Opinion
01-06947
Argued April 26, 2002
June 3, 2002
In a class action, inter alia, for a judgment declaring that certain membership campground contracts are void and unenforceable as contrary to public policy pursuant to General Business Law § 659, the defendants Rank America, Inc., Resorts USA, Inc., and Outdoor World Corporation appeal from so much of an order of the Supreme Court, Queens County (Polizzi, J.), dated June 28, 2001, as denied their motion to decertify the class in this action.
Lord, Bissell Brook, New York, N.Y. (Cary B. Samowitz and Bedell A. Tippins of counsel; A. Kelly Turner on the brief), for appellants.
Sheldon V. Burman, P.C., New York, N.Y., for respondents.
MYRIAM J. ALTMAN, J.P., ROBERT W. SCHMIDT, SANDRA L. TOWNES, BARRY A. COZIER, JJ.

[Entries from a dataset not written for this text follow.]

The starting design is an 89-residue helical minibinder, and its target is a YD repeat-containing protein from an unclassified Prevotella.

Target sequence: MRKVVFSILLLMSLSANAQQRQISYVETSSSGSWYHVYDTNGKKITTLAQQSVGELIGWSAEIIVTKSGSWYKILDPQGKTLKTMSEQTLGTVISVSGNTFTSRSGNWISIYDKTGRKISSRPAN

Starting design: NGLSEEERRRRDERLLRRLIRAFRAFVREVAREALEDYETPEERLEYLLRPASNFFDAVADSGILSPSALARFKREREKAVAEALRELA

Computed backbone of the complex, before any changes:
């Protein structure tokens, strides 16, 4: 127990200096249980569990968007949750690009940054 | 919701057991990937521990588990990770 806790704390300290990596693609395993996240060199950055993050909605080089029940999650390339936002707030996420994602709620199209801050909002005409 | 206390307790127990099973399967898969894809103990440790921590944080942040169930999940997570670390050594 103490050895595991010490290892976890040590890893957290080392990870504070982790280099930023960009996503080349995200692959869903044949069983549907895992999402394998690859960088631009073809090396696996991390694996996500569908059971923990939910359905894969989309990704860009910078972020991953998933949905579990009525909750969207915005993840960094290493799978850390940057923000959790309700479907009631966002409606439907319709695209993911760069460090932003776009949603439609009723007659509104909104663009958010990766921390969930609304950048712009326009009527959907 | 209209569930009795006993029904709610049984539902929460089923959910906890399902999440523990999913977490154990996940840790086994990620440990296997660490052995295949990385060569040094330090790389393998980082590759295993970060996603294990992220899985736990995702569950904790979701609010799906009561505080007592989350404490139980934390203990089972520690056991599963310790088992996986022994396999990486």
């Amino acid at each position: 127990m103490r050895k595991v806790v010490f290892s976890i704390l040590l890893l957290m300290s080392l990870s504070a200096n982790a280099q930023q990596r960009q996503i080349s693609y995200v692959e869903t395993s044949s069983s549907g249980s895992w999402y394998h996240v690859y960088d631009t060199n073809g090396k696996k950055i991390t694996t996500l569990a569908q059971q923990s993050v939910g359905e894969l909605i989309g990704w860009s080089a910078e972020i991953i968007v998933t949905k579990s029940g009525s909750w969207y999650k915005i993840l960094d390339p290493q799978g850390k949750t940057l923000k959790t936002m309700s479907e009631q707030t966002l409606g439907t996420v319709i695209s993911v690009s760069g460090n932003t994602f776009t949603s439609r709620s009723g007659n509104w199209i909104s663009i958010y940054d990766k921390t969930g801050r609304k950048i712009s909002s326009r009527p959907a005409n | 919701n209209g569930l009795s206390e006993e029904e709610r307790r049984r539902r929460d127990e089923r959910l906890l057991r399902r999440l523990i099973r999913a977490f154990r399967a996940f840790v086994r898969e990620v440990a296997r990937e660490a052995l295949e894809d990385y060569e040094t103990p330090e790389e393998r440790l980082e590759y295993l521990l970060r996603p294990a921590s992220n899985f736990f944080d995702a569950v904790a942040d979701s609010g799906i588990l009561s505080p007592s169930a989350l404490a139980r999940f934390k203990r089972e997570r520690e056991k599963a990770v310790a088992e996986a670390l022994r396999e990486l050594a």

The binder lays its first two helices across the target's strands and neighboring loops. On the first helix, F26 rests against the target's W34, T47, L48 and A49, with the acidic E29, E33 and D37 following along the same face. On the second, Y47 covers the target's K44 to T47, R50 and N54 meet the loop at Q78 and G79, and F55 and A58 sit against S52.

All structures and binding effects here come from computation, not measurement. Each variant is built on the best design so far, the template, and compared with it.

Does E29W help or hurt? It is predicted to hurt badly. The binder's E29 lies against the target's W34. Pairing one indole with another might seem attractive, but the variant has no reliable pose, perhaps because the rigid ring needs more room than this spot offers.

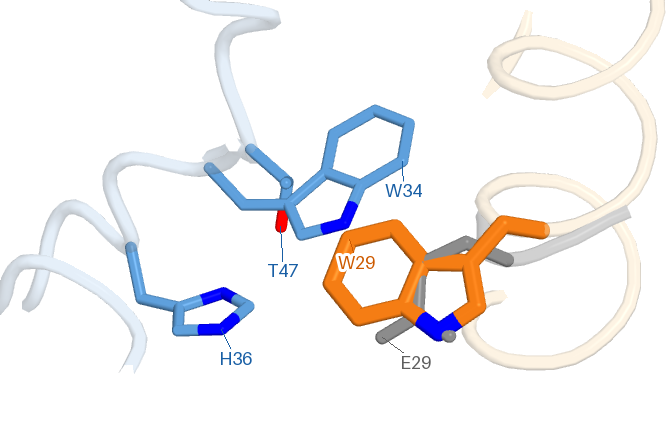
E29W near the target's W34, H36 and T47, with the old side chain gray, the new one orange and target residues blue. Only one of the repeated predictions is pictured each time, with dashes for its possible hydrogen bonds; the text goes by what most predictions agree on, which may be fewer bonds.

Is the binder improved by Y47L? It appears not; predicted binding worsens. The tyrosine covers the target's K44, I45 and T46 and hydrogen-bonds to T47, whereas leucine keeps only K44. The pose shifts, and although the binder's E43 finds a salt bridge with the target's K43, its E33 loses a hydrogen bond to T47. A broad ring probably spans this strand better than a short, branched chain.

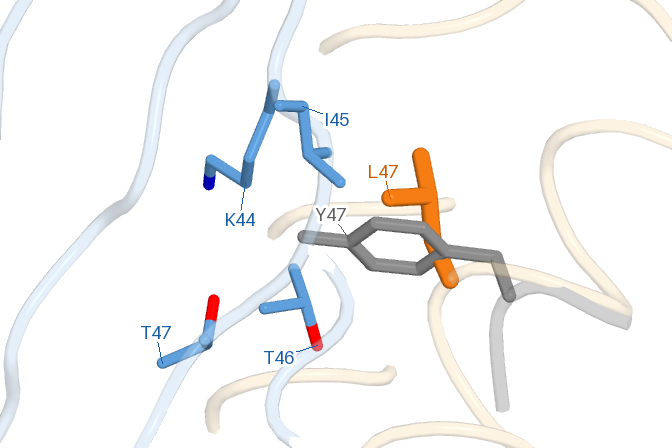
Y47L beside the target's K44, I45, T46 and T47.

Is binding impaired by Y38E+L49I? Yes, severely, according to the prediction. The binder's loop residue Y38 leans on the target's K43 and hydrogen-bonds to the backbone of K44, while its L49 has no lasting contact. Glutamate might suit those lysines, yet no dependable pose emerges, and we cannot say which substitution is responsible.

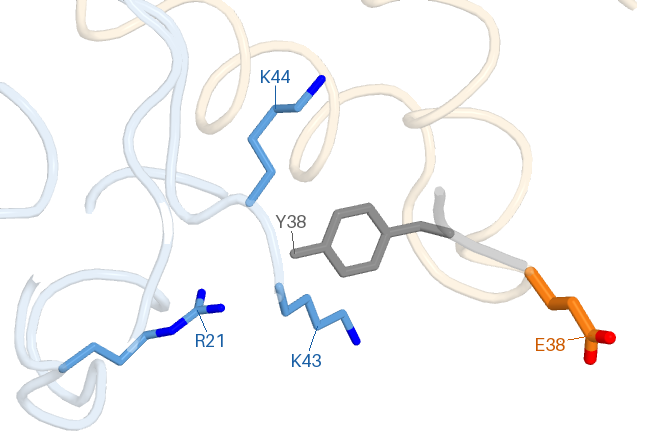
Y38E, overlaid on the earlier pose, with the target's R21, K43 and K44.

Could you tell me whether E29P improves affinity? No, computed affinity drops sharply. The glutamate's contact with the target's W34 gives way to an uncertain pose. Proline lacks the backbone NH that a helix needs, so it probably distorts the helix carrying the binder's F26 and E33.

ORDERED that the order is affirmed insofar as appealed from, with costs.
Contrary to the appellants' contention, the granting, in part, of their motion for summary judgment, the record developed on the motion, and the interposition of their counterclaim do not constitute "later events" (Friar v. Vanguard Holding Corp., 78 A.D.2d 83, 100; see CPLR 902) which warrant decertification of the class (see Meachum v. Outdoor World Corp., 273 A.D.2d 209; Branch v. Crabtree, 197 A.D.2d 557; Super Glue Corp. v. Avis Rent A Car Sys., 132 A.D.2d 604, 607; Weinberg v. Hertz Corp., 116 A.D.2d 1, 6-7, affd 69 N.Y.2d 979).
ALTMAN, J.P., SCHMIDT, TOWNES and COZIER, JJ., concur.